Factors determining work function
While work function is defined as the minimum energy required to cause an electron excited from the surface of a material, this is expressed as the sum of the bulk property and surface area.
Work function = bulk property + surface area
The bulk property is determined according to the substance. The surface property varies depending on the surface state—i.e. the atomic configuration, structure, and adsorption substances.
Bulk here refers to the solid interior as opposed to the surface.
Fig. 4 shows an electronic state diagram for the interior and surface of a metal and the vacuum close to the surface. Exciting Fermi level electrons inside the solid to the vacuum level of the vacuum requires energy with a work function of Φ.
This work function Φ corresponds to the sum of the bulk property (energy difference between the Fermi level and the vacuum level for the interior of a solid with no surfaces) and the surface property (energy difference between the vacuum level of a vacuum subject to surface effects and the vacuum level for the interior of a solid).
The upper diagram (a) in Fig. 5 shows the electron density inside and at the surface of a metal and in a vacuum close to the surface.
The lower diagram (b) shows the electron density close to atomic nuclei at a metal surface represented as contours.
Within a solid body, the positive charge of the atomic nuclei balances the negative charge of the electrons. A vacuum has no positive charge or electrons. The positive charge is due to the atomic nuclei and is fixed inside the surface. The electrons, however, are able to move, and move toward the vacuum.

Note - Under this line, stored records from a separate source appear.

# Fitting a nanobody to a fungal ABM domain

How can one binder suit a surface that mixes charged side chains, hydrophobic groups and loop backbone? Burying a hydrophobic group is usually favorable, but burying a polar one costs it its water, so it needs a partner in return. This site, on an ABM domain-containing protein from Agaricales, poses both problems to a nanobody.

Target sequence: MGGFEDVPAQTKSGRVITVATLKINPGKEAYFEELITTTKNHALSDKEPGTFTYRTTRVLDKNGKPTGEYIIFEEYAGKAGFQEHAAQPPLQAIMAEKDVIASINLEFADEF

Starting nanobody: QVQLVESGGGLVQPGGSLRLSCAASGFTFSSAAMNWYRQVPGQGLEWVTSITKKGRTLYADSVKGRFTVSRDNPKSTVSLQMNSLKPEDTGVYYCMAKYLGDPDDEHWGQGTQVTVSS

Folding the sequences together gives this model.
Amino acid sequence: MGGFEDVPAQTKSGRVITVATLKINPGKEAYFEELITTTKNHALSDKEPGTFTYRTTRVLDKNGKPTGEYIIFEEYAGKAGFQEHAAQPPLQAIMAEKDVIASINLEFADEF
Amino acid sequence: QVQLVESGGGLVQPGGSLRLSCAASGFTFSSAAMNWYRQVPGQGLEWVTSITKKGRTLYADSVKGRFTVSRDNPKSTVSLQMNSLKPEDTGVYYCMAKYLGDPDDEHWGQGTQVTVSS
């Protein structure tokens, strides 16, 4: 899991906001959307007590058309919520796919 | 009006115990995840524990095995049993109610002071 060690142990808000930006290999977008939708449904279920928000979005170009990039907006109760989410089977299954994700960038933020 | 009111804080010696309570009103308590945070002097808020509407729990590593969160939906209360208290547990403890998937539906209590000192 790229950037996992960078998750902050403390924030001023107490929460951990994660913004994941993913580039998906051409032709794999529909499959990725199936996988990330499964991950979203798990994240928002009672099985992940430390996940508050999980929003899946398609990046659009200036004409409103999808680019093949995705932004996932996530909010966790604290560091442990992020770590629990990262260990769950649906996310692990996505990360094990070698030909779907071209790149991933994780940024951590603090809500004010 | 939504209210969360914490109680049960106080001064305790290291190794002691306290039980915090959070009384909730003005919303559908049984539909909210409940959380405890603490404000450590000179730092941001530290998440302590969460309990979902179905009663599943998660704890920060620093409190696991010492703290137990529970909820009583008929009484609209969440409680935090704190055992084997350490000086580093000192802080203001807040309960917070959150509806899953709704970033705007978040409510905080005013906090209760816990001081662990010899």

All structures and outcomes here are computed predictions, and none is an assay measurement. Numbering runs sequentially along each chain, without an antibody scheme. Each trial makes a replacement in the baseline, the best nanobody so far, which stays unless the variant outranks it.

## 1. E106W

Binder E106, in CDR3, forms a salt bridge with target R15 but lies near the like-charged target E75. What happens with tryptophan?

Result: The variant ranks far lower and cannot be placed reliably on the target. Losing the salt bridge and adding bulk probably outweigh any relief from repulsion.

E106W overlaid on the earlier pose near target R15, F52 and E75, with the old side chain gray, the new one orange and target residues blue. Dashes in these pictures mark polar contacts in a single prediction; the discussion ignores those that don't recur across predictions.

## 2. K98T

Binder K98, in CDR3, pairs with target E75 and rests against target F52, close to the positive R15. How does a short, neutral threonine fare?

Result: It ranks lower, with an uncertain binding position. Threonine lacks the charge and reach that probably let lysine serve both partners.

The interior of the solid body becomes positively charged based on the movement of the electrons. In other words, the electrons extracted from the interior (when electron moves to the surface compared to when it doesn’t) require excess energy corresponding to the bias toward the positive charge of the solid body interior. This excess energy is the surface property.

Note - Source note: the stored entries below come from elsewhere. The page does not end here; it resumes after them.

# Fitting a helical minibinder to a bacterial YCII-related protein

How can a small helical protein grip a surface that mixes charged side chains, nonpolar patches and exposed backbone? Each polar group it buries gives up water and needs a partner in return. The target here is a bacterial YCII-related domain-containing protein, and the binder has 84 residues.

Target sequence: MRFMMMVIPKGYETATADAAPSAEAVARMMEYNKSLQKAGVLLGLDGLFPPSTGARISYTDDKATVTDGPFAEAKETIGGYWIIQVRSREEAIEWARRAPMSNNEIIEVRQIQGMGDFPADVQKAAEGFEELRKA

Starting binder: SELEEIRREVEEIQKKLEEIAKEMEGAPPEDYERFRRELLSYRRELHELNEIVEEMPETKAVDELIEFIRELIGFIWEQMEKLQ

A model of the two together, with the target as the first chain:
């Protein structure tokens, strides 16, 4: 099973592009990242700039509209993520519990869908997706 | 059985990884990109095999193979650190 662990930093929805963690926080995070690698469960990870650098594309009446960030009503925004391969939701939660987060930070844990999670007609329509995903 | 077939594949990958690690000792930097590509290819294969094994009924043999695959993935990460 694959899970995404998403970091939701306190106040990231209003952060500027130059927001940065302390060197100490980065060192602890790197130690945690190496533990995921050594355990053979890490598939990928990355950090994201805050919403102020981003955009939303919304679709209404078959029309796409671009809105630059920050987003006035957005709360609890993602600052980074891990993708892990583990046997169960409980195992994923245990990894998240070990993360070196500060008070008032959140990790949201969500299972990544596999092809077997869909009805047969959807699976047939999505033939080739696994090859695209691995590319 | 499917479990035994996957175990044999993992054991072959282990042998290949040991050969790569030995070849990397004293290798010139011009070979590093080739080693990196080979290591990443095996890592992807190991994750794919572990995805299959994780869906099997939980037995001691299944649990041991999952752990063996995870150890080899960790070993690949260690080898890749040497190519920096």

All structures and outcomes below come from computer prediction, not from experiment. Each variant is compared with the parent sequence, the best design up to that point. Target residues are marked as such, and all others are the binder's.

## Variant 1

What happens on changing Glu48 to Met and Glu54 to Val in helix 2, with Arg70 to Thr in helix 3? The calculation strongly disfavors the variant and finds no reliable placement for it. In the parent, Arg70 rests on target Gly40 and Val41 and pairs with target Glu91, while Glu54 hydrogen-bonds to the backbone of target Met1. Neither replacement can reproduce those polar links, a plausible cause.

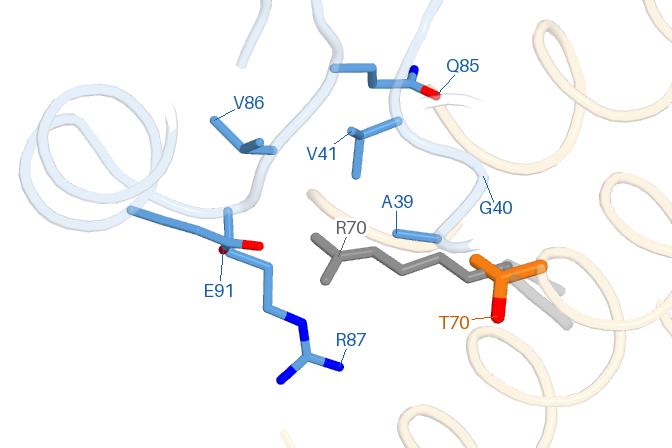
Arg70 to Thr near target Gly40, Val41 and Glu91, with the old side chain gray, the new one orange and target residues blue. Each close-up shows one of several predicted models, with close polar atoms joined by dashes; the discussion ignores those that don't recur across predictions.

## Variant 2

The extent of electron movement to a metal surface depends on the orientation of the metal crystals.
Surfaces at the atomic level are not flat. Rather, they project where atoms are present and are indented where no atoms are present.
Electrons flow from protruding areas to indented areas to make the surface flat.
This is called the flattening effect.
In metal monocrystals in which the atoms are arranged in an orderly pattern, a face may have small gaps between atoms (densely packed face) or large gaps between atoms (less densely packed face), depending on the face when a monocrystal is cut as shown in the figure.
In the case of less densely packed faces with more gaps between atoms, electrons are drawn toward the metal by the flattening effect. On surfaces where the flattening effect is significant, the internal increase in positive charge due to electron movement will be reduced accordingly, resulting in a relatively smaller work function.
Table.1 work function on a single crystal surface (in vacuum)
This table compares the measured work function for various monocrystal surfaces.
For metals with an fcc crystal lattice, such as Cu or Ag, the atomic density increases for surface orientations in the order 110, 100, 111.
In this case, electron movement to the surface decreases and the work function increases in this order.
For metals with a bcc crystal lattice, such as W, Mo, or K, the atomic density decreases for surface orientations in the order 110, 100, 111.
In this case, electron movement to the surface increases and the work function decreases in this order.